**What is needed**
Using the listing below, set down exactly the lines starting at the line that contains "7. When leucine" and ending at the line that contains "Valine 6 to phenylalanine, with", both included, and no others.

**Extracted entries**
◇ ◇ ◇

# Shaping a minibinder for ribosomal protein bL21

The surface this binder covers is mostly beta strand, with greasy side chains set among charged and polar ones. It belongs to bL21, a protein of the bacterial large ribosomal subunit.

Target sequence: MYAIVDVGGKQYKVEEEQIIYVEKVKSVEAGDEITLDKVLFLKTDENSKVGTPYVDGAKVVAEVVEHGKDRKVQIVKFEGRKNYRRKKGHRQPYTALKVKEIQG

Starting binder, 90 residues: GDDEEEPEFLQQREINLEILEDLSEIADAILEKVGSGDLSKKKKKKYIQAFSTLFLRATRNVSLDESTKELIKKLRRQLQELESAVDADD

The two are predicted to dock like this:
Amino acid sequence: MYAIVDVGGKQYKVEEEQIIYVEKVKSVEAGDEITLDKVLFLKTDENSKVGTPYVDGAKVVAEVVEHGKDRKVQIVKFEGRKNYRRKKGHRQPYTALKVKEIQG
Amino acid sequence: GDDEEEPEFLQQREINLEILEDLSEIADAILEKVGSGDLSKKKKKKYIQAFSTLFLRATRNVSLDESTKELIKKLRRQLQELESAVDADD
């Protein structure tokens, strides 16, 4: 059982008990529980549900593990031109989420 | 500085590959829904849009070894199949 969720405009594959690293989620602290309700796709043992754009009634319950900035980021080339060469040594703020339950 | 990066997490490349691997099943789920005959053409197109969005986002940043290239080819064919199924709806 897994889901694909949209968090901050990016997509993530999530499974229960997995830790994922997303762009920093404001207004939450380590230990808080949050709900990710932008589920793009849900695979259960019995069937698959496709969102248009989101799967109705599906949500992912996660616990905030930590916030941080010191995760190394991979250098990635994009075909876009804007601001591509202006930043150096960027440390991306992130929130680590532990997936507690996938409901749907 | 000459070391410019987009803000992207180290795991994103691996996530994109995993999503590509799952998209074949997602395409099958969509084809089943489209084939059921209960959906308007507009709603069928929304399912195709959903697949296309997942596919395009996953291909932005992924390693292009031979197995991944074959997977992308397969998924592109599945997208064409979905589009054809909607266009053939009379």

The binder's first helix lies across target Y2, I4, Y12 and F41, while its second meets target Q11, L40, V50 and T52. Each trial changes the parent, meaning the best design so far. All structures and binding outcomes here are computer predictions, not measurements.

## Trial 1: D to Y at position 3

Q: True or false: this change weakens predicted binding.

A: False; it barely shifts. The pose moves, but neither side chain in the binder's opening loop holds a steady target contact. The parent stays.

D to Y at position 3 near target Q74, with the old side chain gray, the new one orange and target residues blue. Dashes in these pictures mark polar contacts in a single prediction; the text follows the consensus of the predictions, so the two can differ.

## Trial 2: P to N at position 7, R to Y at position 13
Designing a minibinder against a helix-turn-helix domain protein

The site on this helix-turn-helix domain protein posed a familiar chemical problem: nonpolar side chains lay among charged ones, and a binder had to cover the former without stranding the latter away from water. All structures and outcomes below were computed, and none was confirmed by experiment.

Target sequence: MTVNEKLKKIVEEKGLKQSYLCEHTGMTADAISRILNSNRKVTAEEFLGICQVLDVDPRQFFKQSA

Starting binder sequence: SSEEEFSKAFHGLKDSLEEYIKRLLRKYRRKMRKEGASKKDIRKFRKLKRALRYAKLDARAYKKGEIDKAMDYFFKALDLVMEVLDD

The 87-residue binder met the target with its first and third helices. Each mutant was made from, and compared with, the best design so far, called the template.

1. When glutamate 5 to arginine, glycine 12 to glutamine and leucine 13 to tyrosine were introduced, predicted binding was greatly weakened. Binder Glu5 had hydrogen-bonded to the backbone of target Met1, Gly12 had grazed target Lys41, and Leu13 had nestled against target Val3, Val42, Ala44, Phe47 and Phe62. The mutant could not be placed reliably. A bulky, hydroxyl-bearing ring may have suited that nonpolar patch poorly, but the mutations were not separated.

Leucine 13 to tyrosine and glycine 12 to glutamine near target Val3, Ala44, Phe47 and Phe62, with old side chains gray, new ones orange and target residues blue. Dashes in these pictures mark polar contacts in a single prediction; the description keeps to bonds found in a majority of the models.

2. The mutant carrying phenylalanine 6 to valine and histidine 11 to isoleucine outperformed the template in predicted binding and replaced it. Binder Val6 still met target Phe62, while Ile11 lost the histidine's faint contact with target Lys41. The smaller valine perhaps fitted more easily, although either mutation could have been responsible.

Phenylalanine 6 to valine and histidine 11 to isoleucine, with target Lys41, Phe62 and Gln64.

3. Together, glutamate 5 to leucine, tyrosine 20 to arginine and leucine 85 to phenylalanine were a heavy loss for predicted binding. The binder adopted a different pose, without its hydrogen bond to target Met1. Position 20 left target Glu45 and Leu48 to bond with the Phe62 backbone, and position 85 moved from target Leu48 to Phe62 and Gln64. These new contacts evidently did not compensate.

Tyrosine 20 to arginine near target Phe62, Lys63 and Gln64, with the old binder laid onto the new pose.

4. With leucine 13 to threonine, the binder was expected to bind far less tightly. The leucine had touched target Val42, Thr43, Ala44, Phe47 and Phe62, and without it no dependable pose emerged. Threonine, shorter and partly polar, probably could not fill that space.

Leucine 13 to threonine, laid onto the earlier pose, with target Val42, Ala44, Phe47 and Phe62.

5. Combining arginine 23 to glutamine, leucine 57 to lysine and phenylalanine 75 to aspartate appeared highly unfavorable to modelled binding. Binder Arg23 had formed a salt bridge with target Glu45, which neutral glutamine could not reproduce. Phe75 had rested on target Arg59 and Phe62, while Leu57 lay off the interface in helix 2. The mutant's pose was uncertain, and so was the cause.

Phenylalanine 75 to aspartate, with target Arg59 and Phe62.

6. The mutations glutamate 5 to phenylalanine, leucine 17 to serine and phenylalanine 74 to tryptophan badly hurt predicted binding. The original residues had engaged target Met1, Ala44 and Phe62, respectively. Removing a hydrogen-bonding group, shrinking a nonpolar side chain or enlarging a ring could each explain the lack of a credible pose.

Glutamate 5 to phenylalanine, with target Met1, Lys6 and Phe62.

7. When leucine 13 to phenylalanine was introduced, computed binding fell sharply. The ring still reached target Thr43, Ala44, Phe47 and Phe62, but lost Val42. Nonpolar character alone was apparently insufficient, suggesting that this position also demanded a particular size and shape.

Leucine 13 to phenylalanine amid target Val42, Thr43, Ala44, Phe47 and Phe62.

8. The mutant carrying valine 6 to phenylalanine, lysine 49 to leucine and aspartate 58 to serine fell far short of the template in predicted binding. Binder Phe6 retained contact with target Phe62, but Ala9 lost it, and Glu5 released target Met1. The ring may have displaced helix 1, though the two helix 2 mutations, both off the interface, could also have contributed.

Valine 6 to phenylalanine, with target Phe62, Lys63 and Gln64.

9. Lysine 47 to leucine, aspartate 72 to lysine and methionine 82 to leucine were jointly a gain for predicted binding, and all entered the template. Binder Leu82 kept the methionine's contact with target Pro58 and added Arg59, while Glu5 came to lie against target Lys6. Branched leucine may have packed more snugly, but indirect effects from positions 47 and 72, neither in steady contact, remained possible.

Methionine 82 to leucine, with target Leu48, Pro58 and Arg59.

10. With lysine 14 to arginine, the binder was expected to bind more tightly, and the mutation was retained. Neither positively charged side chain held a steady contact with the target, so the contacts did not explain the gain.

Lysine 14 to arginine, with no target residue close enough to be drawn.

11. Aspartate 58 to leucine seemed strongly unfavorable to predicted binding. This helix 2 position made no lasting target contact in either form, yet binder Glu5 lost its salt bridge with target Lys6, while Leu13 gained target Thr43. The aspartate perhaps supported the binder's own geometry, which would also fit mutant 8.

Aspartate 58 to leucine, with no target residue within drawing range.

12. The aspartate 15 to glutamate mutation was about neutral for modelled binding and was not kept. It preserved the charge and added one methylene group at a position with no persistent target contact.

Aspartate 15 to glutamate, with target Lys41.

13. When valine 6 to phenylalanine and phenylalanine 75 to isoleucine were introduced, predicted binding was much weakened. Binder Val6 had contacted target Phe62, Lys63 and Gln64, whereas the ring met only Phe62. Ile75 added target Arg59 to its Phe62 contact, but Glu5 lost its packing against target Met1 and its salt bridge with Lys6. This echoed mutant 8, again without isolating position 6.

◇ ◇ ◇

**Solution for this exercise**
7. When leucine 13 to phenylalanine was introduced, computed binding fell sharply. The ring still reached target Thr43, Ala44, Phe47 and Phe62, but lost Val42. Nonpolar character alone was apparently insufficient, suggesting that this position also demanded a particular size and shape.

Leucine 13 to phenylalanine amid target Val42, Thr43, Ala44, Phe47 and Phe62.

8. The mutant carrying valine 6 to phenylalanine, lysine 49 to leucine and aspartate 58 to serine fell far short of the template in predicted binding. Binder Phe6 retained contact with target Phe62, but Ala9 lost it, and Glu5 released target Met1. The ring may have displaced helix 1, though the two helix 2 mutations, both off the interface, could also have contributed.

Valine 6 to phenylalanine, with target Phe62, Lys63 and Gln64.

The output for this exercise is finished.